Midi de la recherche SIO avec Maryam Ghasemaghaei
Date 19 septembre 2025
Heure 12h30 à 14h
Lieu Sur place ou en ligne
Salle 4221
Pavillon Palasis-Prince
Événement gratuit
À propos de
l'événement
Le Département de systèmes d’information organisationnels vous invite à une présentation de la professeure Maryam Ghasemaghaei sur sa recherche Ethics in the Age of Algorithms: Unravelling the Impact of Algorithmic Unfairness on Data Analytics Recommendation Acceptance. La conférence, qui se tiendra en ligne, sera diffusée dans la salle PAP 4221 où nous vous invitons à la visionner ensemble autour d’un dîner.

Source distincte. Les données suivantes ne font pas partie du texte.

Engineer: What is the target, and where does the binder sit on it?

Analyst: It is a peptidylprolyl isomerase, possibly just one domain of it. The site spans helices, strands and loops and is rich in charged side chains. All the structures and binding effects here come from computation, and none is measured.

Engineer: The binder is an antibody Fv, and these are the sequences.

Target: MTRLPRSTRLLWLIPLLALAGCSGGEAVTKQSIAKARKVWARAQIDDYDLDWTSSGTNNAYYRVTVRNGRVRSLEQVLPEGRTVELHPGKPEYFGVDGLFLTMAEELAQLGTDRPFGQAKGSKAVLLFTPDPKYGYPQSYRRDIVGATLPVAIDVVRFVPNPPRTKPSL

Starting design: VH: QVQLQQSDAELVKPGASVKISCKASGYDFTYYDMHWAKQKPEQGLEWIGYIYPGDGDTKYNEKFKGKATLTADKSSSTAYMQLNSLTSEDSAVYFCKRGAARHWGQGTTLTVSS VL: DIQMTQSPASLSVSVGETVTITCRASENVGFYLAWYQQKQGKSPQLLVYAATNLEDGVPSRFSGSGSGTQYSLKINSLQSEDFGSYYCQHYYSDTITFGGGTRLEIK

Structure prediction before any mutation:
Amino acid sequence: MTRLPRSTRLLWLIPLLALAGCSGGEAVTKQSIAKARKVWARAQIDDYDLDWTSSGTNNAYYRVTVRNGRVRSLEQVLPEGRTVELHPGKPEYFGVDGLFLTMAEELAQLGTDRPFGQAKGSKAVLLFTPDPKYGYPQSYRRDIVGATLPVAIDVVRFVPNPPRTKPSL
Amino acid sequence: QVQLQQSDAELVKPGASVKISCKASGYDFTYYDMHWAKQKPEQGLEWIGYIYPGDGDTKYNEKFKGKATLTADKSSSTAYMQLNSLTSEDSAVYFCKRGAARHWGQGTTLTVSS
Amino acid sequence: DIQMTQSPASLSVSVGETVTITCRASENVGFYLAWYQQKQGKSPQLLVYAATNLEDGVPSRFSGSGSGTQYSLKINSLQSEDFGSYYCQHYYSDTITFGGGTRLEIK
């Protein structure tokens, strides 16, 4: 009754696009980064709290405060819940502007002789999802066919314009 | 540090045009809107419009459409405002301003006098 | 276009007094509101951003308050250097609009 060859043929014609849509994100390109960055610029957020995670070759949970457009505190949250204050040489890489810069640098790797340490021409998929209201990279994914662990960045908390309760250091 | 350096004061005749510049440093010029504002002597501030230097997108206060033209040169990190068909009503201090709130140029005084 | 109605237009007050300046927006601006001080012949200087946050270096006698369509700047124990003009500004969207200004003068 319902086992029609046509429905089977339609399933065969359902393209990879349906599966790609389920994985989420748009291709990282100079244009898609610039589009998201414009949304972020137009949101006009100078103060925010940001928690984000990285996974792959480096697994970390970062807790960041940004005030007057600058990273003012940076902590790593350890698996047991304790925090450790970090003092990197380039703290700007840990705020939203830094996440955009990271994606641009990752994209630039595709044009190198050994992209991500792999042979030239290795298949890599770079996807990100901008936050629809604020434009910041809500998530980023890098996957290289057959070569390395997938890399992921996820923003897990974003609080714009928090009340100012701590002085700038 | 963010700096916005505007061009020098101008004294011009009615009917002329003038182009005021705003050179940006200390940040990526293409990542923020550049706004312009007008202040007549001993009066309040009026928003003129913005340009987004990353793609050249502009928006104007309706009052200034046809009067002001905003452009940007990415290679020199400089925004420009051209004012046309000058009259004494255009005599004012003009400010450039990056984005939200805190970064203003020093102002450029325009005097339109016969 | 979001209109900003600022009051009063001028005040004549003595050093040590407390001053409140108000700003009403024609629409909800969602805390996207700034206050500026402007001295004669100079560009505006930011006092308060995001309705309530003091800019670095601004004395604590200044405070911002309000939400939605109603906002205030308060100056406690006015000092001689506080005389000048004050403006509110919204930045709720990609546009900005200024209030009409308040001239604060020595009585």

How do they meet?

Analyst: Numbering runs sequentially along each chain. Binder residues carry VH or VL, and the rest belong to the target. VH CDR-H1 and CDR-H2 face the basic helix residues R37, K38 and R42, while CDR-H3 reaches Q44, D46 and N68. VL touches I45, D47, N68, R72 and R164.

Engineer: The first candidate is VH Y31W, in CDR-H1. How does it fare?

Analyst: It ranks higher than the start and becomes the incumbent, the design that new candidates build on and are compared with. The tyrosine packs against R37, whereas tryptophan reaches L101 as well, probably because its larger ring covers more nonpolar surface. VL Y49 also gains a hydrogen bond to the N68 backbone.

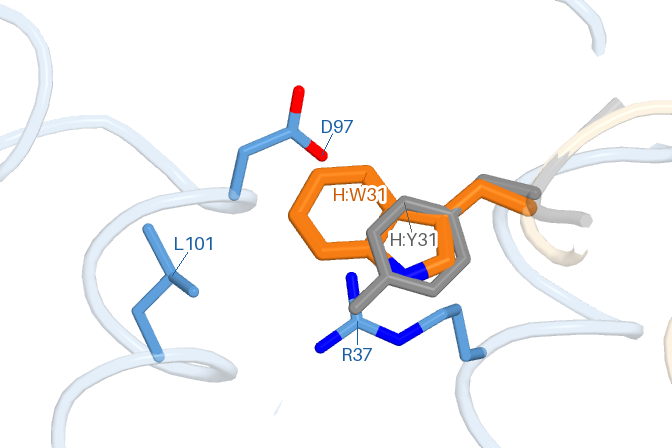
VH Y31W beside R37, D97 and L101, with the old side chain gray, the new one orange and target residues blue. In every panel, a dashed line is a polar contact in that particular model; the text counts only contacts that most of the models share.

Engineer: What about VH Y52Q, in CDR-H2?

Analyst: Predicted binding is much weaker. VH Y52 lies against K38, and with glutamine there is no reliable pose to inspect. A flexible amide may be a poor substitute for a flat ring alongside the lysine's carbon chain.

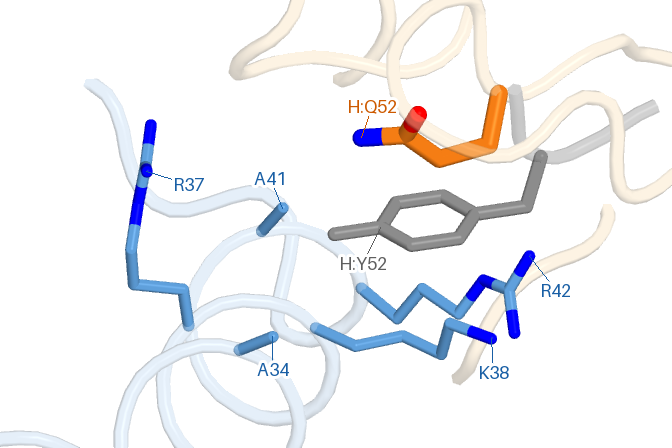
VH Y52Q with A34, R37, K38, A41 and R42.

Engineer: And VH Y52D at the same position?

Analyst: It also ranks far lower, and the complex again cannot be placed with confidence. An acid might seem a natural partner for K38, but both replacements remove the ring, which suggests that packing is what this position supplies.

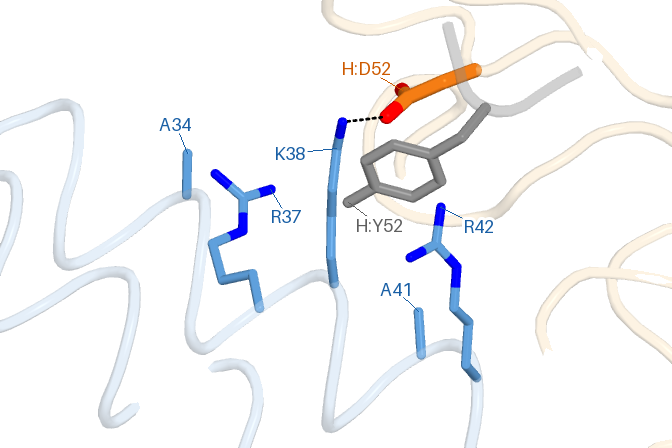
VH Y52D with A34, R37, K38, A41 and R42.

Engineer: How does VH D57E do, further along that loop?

La conférence se déroulera en anglais.
Inscription obligatoire avant le 12 septembre
Résumé
Algorithms used in data analytics (DA) tools, particularly in high-stakes contexts such as hiring and promotion, may yield unfair recommendations that deviate from merit-based standards and adversely affect individuals. While significant research from fields such as machine learning and human–computer interaction (HCI) has advanced our understanding of algorithmic fairness, less is known about how managers in organizational contexts perceive and respond to unfair algorithmic recommendations, particularly in terms of individual-level fairness. This study focuses on job promotions to uncover how algorithmic unfairness impacts managers’ perceived fairness and their subsequent acceptance of DA recommendations. Through an experimental study, we find that (1) algorithmic unfairness (against women) in promotion recommendations reduces managers’ perceived fairness, influencing their acceptance of these recommendations; (2) managers’ trust in DA competency moderates the relationship between perceived fairness and DA recommendation acceptance; and (3) managers’ moral identity moderates the impact of algorithmic unfairness on perceived fairness. These insights contribute to the existing literature by elucidating how perceived fairness plays a critical role in managers’ acceptance of unfair algorithmic outputs in job promotion contexts, highlighting the importance of trust and moral identity in these processes.